**Work instructions**: Only the lines from the beginning of the data below through the line that contains "Starting design, a helical" should be repeated, exactly as written.

Data items
-------------------------

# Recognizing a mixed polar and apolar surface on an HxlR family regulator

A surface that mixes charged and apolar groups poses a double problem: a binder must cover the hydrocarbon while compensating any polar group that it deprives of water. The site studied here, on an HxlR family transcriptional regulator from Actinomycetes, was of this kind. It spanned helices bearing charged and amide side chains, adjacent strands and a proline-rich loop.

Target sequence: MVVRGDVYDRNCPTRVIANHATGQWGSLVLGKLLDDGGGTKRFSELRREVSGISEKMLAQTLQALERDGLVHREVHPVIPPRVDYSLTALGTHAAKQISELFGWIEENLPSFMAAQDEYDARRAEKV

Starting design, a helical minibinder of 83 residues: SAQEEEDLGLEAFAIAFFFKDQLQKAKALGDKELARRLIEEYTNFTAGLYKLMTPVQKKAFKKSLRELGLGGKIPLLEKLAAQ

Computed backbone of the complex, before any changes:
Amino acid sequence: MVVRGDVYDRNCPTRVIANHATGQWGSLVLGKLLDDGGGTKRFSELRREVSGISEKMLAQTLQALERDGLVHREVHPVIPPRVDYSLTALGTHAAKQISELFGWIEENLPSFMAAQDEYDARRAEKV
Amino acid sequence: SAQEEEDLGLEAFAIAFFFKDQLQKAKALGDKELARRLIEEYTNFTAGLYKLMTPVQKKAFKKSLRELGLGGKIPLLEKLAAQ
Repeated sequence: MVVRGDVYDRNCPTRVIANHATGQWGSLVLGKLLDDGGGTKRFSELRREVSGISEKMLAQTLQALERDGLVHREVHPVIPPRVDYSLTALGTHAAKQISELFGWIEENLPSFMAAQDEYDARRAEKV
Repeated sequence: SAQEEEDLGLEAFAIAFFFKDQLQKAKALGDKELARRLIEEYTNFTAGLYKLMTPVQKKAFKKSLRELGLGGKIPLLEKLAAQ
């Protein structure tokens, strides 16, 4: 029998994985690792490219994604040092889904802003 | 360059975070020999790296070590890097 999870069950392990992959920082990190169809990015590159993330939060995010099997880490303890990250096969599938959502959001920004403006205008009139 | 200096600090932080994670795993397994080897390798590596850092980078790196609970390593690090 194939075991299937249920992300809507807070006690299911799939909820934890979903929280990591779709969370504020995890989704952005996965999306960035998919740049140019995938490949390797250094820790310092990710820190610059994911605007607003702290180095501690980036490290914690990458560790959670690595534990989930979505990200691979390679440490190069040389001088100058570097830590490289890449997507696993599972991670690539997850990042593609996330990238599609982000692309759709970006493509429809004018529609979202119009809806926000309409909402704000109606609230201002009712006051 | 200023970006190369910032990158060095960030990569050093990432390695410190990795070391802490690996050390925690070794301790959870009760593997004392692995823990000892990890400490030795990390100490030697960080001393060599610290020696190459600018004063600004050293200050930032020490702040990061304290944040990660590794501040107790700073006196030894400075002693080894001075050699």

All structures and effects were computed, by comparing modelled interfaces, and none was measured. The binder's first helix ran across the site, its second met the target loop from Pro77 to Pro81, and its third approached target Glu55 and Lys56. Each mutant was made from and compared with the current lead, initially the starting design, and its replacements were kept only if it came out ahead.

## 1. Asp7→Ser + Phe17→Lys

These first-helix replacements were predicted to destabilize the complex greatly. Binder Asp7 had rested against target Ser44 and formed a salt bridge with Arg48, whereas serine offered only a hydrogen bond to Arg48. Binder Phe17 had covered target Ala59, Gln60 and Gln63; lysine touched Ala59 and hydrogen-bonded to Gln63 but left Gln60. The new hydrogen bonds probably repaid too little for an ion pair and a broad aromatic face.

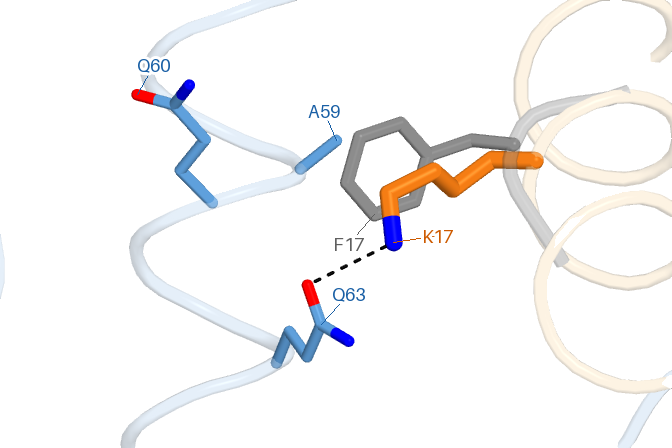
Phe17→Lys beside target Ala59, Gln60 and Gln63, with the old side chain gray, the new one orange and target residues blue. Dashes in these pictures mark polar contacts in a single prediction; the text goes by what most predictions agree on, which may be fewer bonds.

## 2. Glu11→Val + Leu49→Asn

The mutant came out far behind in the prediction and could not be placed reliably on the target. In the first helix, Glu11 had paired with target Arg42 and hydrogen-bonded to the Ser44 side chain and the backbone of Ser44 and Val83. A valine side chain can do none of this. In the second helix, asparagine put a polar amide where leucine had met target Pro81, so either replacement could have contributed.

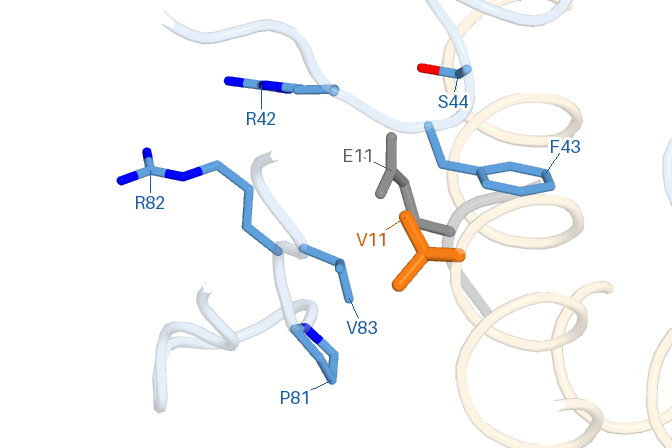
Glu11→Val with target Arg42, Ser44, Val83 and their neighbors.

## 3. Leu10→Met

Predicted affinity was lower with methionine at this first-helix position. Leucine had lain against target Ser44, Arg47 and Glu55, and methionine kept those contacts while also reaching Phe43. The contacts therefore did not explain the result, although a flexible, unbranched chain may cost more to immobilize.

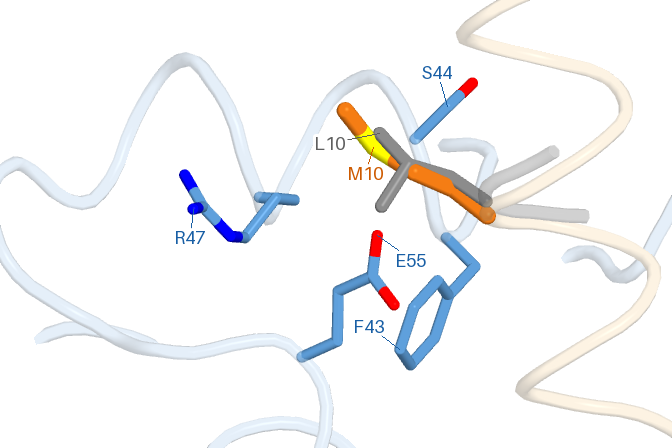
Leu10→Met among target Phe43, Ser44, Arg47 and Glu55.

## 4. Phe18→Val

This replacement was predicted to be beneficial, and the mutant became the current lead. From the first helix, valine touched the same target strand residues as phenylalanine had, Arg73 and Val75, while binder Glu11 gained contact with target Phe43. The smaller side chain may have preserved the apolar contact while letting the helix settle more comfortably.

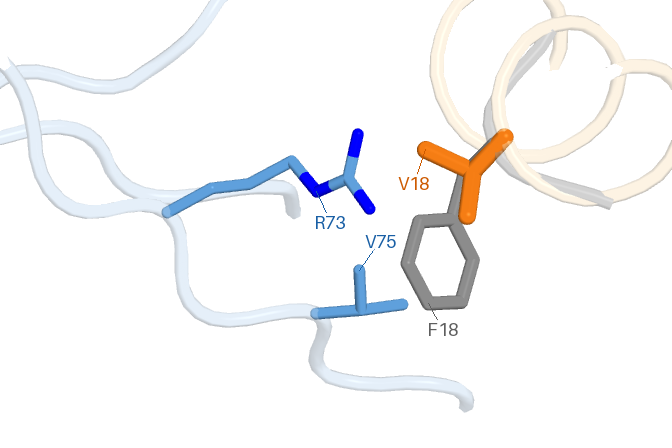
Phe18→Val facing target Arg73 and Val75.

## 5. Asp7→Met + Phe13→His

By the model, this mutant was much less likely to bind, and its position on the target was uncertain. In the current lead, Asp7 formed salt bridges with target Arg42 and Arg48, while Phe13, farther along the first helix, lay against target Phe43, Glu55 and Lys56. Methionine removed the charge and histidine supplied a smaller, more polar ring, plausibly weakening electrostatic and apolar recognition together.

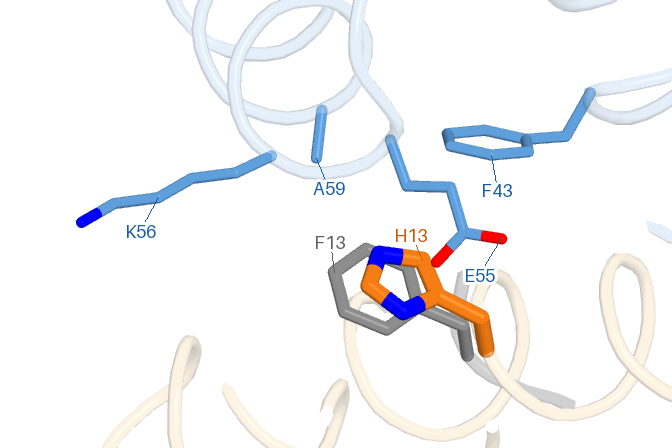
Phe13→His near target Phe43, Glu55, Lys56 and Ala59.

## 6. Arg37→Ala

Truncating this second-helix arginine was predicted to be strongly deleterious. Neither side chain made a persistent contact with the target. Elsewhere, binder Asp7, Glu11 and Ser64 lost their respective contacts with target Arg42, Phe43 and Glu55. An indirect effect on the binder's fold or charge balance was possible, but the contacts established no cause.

-------------------------

**Result for this task**:
# Recognizing a mixed polar and apolar surface on an HxlR family regulator

A surface that mixes charged and apolar groups poses a double problem: a binder must cover the hydrocarbon while compensating any polar group that it deprives of water. The site studied here, on an HxlR family transcriptional regulator from Actinomycetes, was of this kind. It spanned helices bearing charged and amide side chains, adjacent strands and a proline-rich loop.

Target sequence: MVVRGDVYDRNCPTRVIANHATGQWGSLVLGKLLDDGGGTKRFSELRREVSGISEKMLAQTLQALERDGLVHREVHPVIPPRVDYSLTALGTHAAKQISELFGWIEENLPSFMAAQDEYDARRAEKV

Starting design, a helical minibinder of 83 residues: SAQEEEDLGLEAFAIAFFFKDQLQKAKALGDKELARRLIEEYTNFTAGLYKLMTPVQKKAFKKSLRELGLGGKIPLLEKLAAQ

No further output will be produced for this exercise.